Jiří Brdečka (December 24, 1917 – June 2, 1982) was a Czech writer, artist, and film director.[1]

Brdečka was born in Hranice (then in Austria-Hungary)[1] to a literary family; his father, Otakar Brdečka, wrote under the pseudonym Alfa.[2] Brdečka studied at Charles University in Prague until the German occupation of Czechoslovakia forced the closing of the school in 1939.[1][2] He then became an administrative clerk at the Prague Municipal Museum (Městském muzeu v Praze) and found occasional work as a newspaper journalist and cartoonist.[2] He worked as a press agent for the studio Lucernafilm [cs] from summer 1941 to the end of 1942.[2] In 1943 Brdečka took a job as an animator, and by 1949 he was working as a film director and screenwriter at Barrandov Studios.[1] He began directing animated films on his own in 1958.[2]

His writing credits include Springman and the SS, The Emperor's Nightingale, The Emperor and the Golem, Lost Children, The Fabulous World of Jules Verne, A Midsummer Night's Dream, The Fabulous Baron Munchausen, The Cassandra Cat, Lemonade Joe, Dinner for Adele, and The Mysterious Castle in the Carpathians.
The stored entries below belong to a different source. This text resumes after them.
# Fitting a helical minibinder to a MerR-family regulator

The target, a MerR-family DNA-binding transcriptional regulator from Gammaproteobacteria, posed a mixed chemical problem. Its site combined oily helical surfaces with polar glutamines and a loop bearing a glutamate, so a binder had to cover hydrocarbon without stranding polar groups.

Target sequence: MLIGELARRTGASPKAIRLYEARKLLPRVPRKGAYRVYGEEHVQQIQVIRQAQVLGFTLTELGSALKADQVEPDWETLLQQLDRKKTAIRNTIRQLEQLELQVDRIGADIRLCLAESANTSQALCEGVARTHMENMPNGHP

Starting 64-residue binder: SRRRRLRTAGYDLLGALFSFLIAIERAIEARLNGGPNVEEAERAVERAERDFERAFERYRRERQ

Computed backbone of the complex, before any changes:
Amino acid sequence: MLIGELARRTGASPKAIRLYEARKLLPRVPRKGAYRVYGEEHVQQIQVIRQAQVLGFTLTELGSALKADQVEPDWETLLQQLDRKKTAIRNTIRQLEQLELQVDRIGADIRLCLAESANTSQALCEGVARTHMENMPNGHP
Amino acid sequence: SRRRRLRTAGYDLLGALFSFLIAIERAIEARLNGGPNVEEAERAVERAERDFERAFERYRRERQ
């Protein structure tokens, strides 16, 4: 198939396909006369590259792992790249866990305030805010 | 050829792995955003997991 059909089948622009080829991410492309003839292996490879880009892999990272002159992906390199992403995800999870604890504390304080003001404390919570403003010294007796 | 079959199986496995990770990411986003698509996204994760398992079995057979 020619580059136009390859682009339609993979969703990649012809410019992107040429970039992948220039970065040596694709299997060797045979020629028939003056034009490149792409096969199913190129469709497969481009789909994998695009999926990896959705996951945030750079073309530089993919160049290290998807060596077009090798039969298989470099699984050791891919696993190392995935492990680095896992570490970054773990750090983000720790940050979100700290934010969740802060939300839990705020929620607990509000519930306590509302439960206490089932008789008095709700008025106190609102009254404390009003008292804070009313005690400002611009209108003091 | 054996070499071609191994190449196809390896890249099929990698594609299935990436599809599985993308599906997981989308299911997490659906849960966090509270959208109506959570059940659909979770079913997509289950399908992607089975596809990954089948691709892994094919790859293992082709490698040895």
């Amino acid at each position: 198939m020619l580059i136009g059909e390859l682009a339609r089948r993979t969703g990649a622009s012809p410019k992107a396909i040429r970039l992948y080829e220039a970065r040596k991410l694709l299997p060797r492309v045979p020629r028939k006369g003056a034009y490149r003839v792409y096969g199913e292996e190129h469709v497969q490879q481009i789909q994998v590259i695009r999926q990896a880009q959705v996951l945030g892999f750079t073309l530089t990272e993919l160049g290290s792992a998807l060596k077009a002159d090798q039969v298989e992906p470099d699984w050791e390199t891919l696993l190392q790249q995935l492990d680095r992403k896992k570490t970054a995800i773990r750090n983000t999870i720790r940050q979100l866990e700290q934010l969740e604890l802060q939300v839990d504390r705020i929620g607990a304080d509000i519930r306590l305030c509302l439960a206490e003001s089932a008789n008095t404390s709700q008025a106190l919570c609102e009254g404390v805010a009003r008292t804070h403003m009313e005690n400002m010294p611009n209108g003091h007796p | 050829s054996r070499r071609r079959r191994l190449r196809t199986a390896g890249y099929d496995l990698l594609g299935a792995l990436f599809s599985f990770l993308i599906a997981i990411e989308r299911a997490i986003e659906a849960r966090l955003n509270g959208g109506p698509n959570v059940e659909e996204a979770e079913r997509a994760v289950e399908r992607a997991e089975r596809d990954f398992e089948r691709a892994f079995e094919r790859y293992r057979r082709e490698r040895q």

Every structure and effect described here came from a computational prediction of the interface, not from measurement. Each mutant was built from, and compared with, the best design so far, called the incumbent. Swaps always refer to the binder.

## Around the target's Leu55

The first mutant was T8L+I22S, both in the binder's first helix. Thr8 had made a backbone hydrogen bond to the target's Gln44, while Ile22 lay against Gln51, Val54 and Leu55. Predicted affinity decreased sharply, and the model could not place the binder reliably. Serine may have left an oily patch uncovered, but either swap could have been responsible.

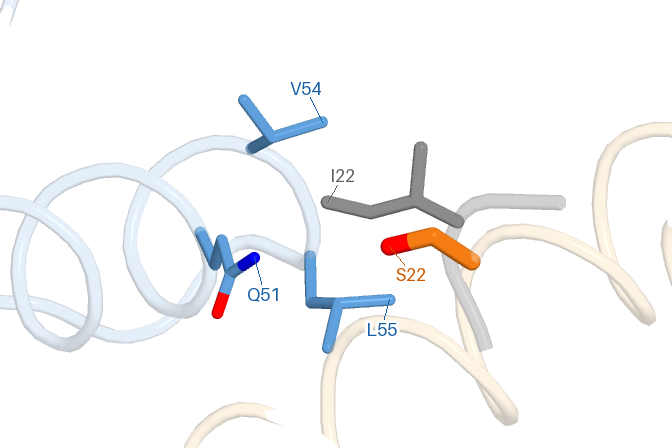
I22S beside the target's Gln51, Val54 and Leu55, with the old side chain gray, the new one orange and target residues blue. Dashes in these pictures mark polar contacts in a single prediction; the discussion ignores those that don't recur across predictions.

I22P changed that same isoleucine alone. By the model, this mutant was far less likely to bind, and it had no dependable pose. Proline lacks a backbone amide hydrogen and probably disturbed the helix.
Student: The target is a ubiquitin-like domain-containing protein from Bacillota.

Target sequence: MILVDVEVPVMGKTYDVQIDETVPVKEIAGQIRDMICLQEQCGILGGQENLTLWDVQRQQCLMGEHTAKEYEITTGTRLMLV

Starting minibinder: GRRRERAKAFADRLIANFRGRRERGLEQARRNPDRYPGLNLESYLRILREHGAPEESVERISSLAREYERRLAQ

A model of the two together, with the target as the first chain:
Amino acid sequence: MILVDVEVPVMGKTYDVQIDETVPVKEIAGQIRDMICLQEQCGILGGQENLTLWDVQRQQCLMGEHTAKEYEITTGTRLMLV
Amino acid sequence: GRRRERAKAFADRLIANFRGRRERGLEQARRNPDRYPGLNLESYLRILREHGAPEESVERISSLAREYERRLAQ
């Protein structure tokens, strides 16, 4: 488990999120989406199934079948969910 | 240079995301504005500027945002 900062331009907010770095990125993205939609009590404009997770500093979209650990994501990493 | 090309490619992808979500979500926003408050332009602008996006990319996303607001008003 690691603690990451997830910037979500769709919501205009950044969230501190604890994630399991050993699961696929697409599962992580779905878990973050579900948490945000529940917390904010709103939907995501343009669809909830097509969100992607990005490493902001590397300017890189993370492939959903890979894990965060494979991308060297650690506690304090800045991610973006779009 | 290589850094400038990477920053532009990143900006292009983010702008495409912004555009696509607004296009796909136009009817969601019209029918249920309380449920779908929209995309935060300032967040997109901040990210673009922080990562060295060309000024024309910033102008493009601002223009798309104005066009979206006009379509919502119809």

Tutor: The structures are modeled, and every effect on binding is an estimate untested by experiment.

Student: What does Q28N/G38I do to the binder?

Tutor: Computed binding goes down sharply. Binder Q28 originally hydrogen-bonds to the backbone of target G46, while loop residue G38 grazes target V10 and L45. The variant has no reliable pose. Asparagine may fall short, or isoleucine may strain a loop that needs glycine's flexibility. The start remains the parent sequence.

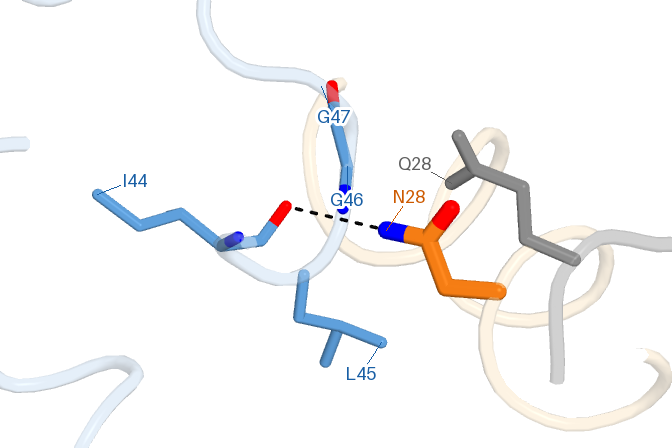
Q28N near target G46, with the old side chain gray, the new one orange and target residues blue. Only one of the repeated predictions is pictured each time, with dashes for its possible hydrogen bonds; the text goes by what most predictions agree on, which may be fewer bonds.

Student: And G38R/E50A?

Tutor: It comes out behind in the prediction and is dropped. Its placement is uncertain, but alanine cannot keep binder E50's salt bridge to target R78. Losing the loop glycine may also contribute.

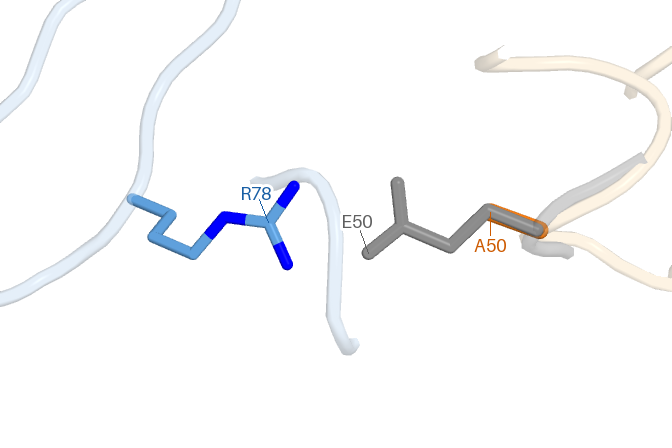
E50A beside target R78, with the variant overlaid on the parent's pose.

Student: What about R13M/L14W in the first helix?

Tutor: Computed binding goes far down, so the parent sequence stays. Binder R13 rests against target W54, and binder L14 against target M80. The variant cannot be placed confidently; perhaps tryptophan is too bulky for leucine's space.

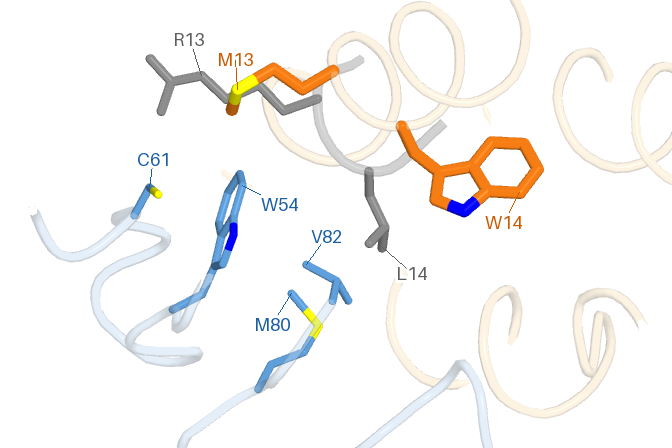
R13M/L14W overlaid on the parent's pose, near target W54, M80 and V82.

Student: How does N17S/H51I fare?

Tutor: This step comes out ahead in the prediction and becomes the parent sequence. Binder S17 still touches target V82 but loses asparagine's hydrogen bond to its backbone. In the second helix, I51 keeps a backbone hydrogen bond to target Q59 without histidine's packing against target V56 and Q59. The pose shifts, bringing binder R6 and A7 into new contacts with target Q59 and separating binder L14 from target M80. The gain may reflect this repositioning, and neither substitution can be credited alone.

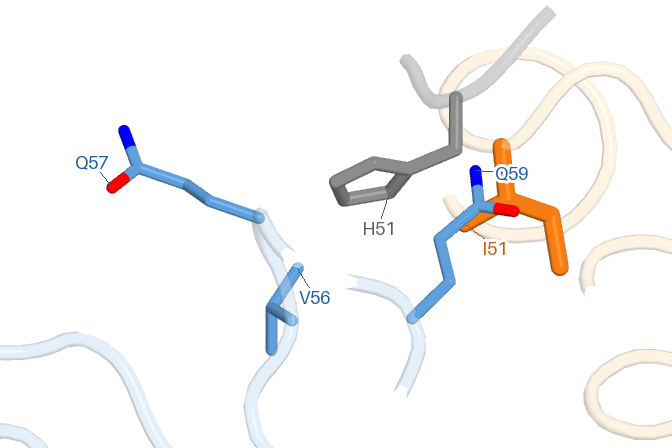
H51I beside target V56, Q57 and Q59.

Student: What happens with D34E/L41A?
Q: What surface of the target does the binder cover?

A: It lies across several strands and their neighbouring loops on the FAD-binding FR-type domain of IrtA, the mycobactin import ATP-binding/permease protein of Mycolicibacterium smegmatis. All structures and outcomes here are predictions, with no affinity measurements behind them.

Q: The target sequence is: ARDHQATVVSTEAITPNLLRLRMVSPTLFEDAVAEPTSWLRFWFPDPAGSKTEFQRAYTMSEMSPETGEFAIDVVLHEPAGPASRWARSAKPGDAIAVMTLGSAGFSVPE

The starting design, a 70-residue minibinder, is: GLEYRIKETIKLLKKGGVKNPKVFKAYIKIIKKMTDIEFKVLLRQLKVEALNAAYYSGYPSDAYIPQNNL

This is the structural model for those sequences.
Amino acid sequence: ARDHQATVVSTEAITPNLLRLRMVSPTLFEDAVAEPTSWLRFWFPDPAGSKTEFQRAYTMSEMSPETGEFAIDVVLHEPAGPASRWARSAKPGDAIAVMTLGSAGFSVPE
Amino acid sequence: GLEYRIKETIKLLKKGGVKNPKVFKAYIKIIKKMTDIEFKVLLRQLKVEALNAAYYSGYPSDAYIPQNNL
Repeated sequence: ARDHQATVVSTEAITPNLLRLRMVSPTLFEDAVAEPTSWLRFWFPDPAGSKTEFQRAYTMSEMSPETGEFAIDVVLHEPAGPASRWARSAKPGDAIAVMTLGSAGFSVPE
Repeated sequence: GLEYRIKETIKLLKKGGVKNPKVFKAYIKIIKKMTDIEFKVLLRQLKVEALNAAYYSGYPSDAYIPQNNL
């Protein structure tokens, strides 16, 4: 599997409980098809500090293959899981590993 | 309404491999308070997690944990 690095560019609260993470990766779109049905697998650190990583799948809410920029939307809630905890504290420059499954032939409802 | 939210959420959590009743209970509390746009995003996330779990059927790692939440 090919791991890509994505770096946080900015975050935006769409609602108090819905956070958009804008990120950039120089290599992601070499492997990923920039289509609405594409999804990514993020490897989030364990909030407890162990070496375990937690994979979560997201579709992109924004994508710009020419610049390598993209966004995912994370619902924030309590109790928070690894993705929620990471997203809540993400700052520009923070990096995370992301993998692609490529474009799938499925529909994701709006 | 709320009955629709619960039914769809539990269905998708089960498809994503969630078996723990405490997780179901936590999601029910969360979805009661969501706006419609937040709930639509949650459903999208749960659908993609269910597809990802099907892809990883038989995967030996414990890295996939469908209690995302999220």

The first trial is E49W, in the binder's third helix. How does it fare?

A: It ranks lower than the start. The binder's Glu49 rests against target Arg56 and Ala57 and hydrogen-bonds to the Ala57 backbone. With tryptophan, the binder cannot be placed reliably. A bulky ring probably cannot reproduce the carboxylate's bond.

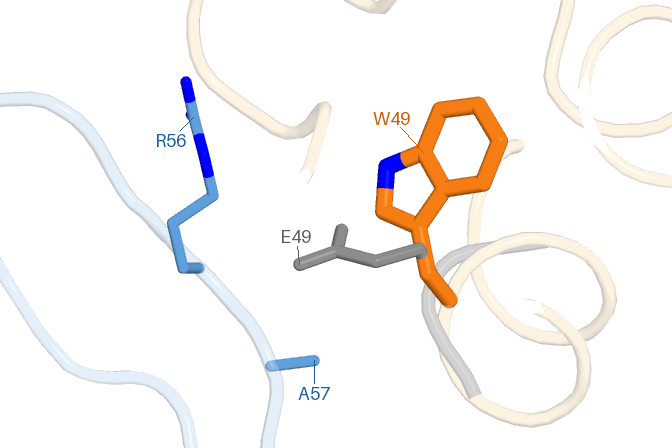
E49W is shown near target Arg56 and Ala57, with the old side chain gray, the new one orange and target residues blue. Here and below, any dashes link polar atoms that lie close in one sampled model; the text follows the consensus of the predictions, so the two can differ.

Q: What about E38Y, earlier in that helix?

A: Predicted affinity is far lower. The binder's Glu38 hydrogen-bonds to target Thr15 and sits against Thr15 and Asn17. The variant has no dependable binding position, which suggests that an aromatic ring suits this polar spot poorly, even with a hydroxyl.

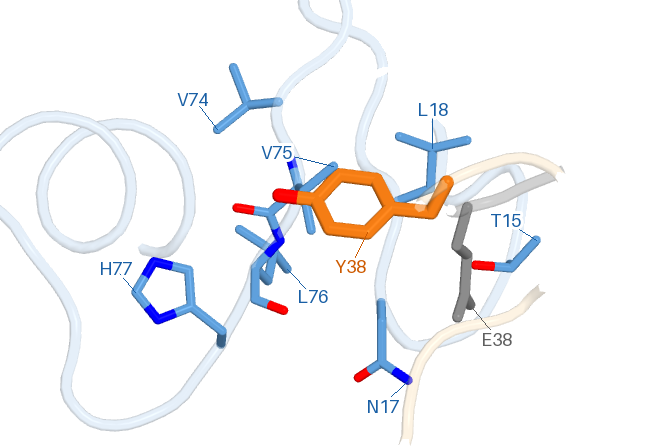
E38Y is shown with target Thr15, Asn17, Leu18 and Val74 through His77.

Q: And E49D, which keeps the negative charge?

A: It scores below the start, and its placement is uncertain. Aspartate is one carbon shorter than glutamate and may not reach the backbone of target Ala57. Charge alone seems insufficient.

Brdečka's work is marked by its droll intellectual humor, often featuring an extensive use of hyperbole, satire, and literary illusions.[2]

In 1952, Brdečka's daughter, the writer and film critic Tereza Brdečková [cs], was born.[2]

Brdečka died in 1982 in Prague.[2]


  1. ^ a b c d Boček, Jaroslav (1965). Modern Czechoslovak Film. Prague: Artia.
  2. ^ a b c d e f g h Hemelíková, Blanka (2007). "Jiří Brdečka". Slovník české literatury po roce 1945. Ústav pro českou literaturu. Retrieved August 17, 2012.